This election season is like none other I can remember in my lifetime (though truthfully I wasn’t always paying attention!) It seems like everybody is at each other’s throats and there is so much volatility that it’s tempting to just stay off social media. But on the other hand, the concerns being raised are complex and worthy of thoughtful engagement and discussion.
How do you find a healthy balance?
You may have some very worthwhile talking points that you want to share. If it’s heavy on your heart, then you should do so. There are very important issues being discussed that affect women, minority groups, people of faith, first responders and the disability community right now (totally random order here.)
The old days when we got our news from the morning paper or evening news are over. Now we have a 24/7 news cycle. Blogging and social media give those with an inclination to write a natural outlet to express their thoughts. This is both good and bad. There are a lot of eloquent people out there worth following, while others are just spreading division.

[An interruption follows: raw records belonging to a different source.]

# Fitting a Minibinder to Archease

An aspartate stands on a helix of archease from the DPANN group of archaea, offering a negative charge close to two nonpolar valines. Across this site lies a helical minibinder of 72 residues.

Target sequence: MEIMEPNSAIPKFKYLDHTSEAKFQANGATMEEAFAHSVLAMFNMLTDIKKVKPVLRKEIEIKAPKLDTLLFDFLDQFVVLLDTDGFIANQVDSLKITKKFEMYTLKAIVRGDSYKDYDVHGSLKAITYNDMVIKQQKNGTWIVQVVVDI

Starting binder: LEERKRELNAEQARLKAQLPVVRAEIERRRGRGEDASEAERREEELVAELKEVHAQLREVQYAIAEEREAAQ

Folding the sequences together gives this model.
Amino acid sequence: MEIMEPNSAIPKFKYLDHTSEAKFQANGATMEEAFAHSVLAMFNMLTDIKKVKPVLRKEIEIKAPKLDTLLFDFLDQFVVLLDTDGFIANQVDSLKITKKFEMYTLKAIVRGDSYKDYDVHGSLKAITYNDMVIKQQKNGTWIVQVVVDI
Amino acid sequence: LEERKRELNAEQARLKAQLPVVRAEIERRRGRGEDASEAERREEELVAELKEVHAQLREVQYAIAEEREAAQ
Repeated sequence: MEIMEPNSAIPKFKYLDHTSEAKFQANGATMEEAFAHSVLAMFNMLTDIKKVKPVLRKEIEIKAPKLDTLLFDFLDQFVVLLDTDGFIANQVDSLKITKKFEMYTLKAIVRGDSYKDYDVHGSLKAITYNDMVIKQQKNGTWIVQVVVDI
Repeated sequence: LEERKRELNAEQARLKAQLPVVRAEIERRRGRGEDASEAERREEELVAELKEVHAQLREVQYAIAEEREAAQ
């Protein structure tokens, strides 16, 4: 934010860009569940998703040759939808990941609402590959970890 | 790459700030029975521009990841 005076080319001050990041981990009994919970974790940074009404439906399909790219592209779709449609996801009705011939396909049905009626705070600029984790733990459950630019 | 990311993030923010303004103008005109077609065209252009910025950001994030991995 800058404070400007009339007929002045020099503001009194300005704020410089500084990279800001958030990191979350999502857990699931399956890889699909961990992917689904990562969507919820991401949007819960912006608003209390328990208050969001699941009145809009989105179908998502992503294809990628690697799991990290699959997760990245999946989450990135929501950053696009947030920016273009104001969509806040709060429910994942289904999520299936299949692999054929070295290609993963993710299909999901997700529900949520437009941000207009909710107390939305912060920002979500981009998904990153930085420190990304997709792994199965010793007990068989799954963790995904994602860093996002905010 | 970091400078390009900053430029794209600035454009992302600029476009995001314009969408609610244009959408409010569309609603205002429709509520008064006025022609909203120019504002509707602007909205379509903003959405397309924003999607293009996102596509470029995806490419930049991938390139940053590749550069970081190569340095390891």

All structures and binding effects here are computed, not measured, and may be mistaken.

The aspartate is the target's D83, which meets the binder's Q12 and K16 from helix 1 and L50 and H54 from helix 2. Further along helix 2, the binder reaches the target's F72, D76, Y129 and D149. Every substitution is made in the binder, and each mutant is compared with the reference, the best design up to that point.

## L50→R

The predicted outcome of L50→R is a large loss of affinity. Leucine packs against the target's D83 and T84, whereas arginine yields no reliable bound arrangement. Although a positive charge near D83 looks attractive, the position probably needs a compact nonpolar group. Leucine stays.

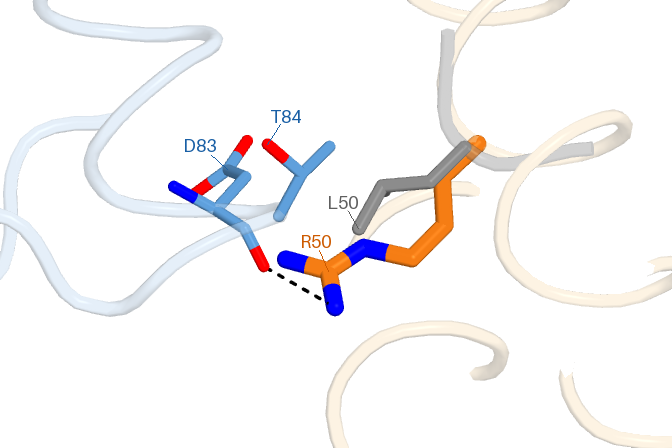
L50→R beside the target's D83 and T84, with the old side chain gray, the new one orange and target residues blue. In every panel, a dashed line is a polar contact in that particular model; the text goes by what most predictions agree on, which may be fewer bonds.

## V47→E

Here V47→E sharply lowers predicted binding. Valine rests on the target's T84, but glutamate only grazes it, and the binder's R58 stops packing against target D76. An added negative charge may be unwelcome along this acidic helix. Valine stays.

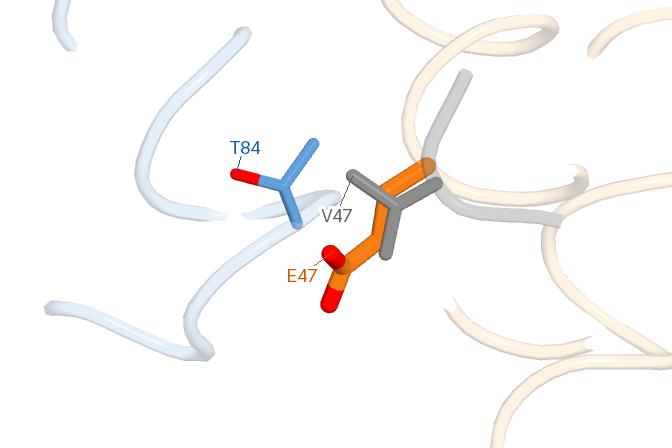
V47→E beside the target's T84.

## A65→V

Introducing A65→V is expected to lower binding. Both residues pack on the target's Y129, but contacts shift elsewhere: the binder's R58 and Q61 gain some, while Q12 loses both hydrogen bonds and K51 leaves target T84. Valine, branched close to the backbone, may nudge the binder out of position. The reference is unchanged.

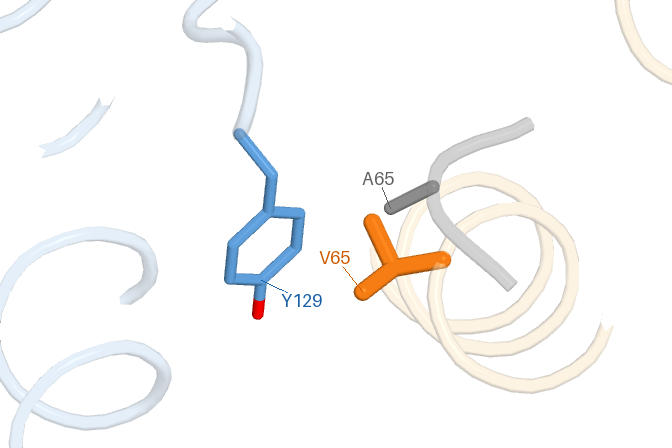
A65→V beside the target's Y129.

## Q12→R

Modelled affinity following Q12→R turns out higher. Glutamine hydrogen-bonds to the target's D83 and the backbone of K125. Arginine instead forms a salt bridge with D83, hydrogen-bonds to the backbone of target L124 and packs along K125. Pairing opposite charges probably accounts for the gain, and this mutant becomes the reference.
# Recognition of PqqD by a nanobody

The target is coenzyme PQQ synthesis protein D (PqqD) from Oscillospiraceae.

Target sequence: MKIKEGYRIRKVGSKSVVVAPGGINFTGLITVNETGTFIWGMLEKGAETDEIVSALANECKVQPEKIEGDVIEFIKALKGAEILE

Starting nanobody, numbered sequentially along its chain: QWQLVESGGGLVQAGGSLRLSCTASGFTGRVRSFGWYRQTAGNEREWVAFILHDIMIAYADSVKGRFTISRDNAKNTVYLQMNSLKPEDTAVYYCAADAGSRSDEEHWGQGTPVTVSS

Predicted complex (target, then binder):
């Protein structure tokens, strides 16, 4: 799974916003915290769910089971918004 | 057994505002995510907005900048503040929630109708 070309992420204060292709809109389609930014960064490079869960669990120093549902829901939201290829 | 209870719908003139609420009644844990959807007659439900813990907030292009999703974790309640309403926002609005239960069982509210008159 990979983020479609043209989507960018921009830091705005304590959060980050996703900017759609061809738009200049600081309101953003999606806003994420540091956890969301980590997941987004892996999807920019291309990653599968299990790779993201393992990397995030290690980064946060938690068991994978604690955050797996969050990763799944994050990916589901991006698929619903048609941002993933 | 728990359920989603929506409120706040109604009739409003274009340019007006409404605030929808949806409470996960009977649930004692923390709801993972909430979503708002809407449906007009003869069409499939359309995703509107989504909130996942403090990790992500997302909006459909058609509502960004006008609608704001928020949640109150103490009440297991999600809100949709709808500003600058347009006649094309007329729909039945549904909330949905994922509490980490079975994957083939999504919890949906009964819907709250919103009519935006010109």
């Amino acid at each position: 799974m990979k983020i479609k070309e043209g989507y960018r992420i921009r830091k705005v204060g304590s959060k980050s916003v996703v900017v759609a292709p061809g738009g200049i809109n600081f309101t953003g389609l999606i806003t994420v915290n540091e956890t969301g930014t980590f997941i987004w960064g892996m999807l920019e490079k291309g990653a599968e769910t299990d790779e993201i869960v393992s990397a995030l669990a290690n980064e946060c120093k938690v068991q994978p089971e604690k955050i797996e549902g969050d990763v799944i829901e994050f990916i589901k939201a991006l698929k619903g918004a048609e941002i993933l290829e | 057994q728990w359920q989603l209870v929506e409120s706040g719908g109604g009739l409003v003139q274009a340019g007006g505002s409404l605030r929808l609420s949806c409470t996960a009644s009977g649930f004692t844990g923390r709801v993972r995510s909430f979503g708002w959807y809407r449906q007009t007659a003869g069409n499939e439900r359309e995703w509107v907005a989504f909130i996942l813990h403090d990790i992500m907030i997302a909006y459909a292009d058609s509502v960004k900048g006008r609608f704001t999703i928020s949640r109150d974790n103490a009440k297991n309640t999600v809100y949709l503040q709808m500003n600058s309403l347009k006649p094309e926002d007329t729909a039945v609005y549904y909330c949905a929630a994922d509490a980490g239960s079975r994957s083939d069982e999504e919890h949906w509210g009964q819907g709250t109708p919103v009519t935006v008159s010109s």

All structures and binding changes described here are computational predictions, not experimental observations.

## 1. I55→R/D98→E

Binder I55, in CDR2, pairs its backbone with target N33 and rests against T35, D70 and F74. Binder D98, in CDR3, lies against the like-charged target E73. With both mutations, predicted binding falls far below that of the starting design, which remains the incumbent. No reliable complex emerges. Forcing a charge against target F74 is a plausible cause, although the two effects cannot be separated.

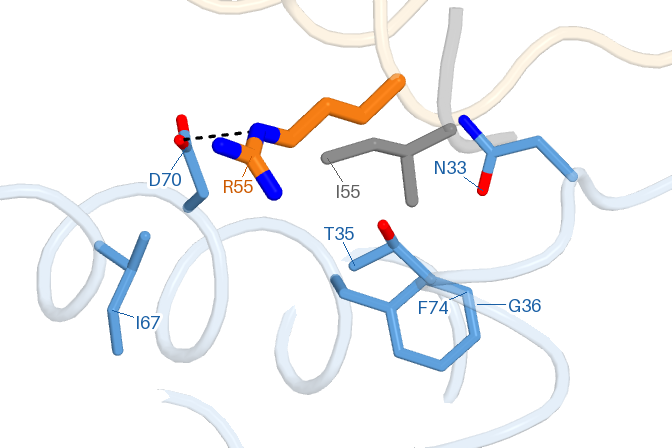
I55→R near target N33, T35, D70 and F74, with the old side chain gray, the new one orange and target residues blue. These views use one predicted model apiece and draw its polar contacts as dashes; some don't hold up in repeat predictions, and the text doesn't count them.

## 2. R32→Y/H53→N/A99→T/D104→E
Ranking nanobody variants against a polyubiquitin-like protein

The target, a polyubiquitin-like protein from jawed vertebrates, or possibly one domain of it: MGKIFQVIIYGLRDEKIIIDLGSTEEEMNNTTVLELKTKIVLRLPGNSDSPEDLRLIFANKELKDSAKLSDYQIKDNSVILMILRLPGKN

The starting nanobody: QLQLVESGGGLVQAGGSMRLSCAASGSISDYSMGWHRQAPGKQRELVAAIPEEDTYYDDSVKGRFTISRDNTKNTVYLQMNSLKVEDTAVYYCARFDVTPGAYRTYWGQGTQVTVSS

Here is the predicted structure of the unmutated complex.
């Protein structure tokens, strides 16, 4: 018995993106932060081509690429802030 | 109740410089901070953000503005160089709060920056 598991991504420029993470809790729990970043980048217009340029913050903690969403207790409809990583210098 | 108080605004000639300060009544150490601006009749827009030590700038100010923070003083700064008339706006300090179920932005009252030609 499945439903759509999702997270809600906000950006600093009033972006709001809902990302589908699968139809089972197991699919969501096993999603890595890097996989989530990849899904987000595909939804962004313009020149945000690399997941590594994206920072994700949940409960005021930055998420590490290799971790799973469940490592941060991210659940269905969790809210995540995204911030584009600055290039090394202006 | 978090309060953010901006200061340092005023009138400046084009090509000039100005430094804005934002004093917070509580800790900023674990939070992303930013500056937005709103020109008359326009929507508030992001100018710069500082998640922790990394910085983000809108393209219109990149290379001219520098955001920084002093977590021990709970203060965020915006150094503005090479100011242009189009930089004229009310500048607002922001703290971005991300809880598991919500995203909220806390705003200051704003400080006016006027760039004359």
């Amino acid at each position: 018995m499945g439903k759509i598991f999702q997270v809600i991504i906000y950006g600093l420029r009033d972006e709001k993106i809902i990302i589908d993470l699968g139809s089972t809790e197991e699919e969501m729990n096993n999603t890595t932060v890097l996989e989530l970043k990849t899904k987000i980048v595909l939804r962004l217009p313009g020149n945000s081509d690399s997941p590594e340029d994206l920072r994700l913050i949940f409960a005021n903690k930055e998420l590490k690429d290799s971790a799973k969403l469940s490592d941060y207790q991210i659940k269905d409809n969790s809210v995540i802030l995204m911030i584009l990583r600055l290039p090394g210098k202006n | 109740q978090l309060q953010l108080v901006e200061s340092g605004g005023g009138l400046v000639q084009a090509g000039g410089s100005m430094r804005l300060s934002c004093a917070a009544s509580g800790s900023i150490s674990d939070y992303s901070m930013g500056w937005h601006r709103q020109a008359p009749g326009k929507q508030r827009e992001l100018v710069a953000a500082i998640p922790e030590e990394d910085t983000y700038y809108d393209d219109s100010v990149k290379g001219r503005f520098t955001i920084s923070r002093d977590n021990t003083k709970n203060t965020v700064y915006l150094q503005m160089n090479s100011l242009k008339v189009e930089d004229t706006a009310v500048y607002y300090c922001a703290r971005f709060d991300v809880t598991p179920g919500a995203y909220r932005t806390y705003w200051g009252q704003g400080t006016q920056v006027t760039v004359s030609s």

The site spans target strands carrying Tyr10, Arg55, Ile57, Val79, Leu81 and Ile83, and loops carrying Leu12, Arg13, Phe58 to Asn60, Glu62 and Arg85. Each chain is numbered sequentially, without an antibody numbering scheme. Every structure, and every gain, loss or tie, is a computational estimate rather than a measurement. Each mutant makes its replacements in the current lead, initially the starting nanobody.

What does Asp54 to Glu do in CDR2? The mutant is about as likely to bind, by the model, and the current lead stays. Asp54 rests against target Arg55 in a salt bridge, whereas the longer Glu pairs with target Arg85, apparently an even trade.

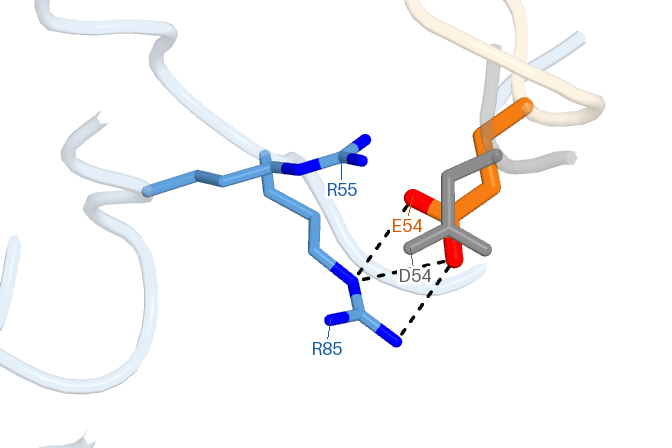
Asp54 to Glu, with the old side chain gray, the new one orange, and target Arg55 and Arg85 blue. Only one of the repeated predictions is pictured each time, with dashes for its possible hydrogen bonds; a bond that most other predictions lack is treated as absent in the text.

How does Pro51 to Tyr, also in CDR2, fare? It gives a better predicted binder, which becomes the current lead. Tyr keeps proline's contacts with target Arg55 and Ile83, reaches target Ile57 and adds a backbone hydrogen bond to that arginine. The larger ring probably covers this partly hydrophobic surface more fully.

There is a lot of anger and hurt out there on a number of issues. People who have been stuffing their thoughts and feelings for years are finding healing in coming out of the shadows and voicing what happened to them. Social media has given a voice to the formerly voiceless. This is good and helps to bring awareness to important issues particularly discrimination which has impacted many of us.
However, before you share that great article or post a political opinion on social media, give it some serious reflection and consider the following:
*Have you researched the information? Is it accurate?
*Can you effectively handle the disagreement and ugliness that your post might trigger, no matter how heartfelt your intentions were when you wrote it?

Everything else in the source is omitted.